##### Data records

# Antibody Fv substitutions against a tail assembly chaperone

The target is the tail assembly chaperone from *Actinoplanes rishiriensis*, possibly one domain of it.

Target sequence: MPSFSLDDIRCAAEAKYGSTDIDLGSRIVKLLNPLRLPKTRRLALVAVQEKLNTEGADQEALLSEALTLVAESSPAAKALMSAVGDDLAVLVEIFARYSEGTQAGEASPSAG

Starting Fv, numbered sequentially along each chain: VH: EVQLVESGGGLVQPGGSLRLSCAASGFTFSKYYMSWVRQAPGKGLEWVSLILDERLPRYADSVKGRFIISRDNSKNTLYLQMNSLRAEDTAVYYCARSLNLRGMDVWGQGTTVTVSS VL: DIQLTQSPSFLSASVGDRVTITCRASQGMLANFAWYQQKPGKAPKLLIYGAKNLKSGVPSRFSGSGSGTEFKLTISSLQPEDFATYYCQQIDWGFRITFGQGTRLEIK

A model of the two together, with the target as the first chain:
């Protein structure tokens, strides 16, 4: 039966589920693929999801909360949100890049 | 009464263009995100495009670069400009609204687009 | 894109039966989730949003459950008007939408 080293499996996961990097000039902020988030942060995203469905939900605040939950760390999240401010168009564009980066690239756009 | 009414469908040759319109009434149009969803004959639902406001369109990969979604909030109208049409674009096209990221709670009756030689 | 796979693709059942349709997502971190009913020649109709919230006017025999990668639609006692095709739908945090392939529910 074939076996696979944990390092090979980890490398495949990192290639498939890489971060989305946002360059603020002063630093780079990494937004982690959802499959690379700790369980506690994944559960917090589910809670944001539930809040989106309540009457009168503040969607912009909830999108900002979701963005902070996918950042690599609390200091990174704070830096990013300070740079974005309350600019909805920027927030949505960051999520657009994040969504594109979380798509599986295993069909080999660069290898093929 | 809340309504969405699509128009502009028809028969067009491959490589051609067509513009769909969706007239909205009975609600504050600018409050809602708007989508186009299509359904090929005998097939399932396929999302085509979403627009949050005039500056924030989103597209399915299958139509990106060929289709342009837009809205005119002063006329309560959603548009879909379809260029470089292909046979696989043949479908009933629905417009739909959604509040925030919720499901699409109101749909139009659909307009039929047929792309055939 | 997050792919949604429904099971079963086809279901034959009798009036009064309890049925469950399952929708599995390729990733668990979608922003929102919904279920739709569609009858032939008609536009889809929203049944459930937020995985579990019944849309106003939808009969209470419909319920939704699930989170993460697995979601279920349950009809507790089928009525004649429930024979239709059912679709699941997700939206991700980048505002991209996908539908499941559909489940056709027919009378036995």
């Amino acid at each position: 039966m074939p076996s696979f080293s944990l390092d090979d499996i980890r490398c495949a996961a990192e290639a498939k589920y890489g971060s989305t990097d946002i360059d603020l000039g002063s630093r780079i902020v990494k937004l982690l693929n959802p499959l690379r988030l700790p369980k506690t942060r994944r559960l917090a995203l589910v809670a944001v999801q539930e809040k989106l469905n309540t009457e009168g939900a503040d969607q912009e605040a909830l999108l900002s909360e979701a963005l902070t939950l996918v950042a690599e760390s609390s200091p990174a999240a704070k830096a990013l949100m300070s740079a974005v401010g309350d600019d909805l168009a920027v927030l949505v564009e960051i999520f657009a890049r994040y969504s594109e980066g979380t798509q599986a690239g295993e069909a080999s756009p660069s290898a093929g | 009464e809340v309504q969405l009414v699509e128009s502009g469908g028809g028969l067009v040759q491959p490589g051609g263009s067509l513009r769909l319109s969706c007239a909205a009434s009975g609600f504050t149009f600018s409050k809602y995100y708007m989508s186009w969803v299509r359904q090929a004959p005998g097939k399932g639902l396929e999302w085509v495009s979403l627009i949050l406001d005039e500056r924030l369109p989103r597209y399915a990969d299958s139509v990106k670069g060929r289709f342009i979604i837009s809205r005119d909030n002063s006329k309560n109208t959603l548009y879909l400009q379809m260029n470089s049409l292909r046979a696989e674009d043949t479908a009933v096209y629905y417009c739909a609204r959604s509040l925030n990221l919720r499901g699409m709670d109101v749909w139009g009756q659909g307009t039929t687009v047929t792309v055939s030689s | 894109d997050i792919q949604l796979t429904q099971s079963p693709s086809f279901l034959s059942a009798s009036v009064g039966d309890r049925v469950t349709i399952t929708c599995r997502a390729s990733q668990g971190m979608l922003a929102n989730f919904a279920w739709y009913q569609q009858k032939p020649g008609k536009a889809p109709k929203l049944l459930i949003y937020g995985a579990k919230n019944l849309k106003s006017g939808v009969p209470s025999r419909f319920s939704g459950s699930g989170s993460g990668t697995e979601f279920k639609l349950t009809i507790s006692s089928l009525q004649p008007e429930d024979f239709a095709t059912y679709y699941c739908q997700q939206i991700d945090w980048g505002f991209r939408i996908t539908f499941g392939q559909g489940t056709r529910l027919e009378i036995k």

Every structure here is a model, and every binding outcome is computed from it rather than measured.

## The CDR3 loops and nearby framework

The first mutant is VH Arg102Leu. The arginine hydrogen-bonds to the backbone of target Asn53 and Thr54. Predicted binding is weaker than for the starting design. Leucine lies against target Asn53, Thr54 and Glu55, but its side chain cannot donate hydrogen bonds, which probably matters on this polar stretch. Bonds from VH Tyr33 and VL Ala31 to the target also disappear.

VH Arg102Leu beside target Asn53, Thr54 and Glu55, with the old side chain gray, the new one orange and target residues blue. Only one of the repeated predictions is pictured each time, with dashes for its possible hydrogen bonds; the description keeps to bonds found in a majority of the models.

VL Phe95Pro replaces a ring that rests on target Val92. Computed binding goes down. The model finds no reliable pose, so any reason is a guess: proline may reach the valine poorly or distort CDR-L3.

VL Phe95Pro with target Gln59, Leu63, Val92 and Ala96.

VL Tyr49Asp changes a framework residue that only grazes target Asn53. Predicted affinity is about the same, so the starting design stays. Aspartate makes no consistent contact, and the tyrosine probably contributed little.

##########

-- Exercise directions --
Where in the entries above does the word "than" appear? Copy each line that has it.

-- Answer to this problem --
Every structure here is a model, and every binding outcome is computed from it rather than measured.
The first mutant is VH Arg102Leu. The arginine hydrogen-bonds to the backbone of target Asn53 and Thr54. Predicted binding is weaker than for the starting design. Leucine lies against target Asn53, Thr54 and Glu55, but its side chain cannot donate hydrogen bonds, which probably matters on this polar stretch. Bonds from VH Tyr33 and VL Ala31 to the target also disappear.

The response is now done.